Sunday, February 11, 2007

A waste of time

Is there a problem with how reporters report on the federal budget, or is the problem how Washington debates it? I suspect the problem is both.

The Wall Street Journal should be able to talk numbers as well as anyone. But on February 9, the WSJ reports on Senate deliberations...

http://www.shorttext.com/ieqo5t

Here, we see discussions of how to spend amounts like $50 million, or $200 million, or even $500 million. In fact, the whole bill is for about $463 billion total.

That sounds like a lot of money. But consider that the federal government will spend about $2.5 trillion this year.

That means when the Senate argues over $463 billion, they are arguing about less than 20% of what Washington will spend this year.

Of the $2.5 trillion that will be spent over a year, about 80% of it will go to either 1) Social Security, 2) Medicare, 3) debt service, or 4) defense.

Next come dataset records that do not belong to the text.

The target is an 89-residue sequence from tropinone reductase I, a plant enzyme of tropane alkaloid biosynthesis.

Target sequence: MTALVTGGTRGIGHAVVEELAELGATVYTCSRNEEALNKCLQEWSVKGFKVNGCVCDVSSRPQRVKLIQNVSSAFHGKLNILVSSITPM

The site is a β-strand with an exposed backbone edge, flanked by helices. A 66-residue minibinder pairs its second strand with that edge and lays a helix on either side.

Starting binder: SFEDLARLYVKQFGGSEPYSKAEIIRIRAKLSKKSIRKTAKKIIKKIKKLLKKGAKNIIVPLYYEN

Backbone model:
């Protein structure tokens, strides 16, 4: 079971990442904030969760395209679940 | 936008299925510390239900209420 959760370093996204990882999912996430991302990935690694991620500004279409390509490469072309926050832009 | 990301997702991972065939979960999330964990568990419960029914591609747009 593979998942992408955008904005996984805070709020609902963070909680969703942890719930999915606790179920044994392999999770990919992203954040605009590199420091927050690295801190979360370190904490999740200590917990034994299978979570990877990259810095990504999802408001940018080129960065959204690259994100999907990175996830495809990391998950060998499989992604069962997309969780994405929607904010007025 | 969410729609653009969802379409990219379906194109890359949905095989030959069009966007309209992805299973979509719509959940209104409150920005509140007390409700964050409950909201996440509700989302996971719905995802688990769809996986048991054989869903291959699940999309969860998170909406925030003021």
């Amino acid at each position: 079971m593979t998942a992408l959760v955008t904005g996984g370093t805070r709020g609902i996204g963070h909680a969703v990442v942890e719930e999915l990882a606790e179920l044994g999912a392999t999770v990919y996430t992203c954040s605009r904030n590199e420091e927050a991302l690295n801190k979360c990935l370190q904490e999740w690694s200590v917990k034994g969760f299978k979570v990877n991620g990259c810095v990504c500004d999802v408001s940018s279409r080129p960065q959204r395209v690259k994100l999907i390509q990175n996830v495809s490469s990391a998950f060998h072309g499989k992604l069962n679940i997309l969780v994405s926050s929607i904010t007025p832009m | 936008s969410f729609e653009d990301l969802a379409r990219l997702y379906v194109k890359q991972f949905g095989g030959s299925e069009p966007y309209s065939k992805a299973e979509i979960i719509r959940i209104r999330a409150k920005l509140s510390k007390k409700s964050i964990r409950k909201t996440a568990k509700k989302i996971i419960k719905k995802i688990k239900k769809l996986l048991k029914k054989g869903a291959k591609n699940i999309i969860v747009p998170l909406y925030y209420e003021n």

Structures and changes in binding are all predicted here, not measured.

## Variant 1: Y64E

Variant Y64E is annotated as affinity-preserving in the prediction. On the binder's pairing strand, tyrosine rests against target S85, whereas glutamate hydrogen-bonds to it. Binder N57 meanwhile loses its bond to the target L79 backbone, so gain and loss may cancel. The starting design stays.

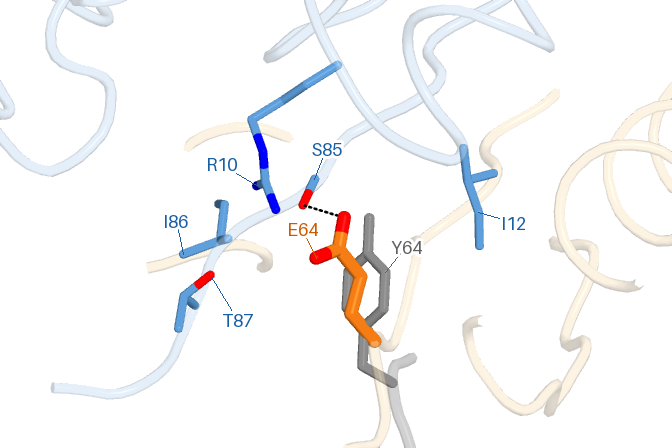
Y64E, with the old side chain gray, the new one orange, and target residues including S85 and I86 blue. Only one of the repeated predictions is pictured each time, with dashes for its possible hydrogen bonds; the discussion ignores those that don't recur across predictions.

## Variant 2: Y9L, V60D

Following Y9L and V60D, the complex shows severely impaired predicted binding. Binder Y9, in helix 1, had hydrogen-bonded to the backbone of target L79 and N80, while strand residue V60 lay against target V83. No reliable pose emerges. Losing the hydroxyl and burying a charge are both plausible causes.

It is ridiculous that anyone in our government debates, pro or con, $50 million for oil and gas research. $50 million is 2 one-thousandths (2/1000) of the budget. It is not even large enough to be a rounding error.

That goes for most of the items in this $463 billion bill.

It's bad enough that anyone in our government would waste time talking about it, and it's even worse that reporters report on it, as if it were significant.

This is very dangerous for the long term health of our country. It is time spent fiddling while Rome burns.

My suggestion for us voters:

When your Senatorial, Congressional, or Presidential candidates talk about anything, anything at all, ask them whether it directly affects:

1) Social security spending
2) Medicare spending
3) Debt service spending
4) Defense spending

If the answer is "no", then tell them to shut up, and talk about something important.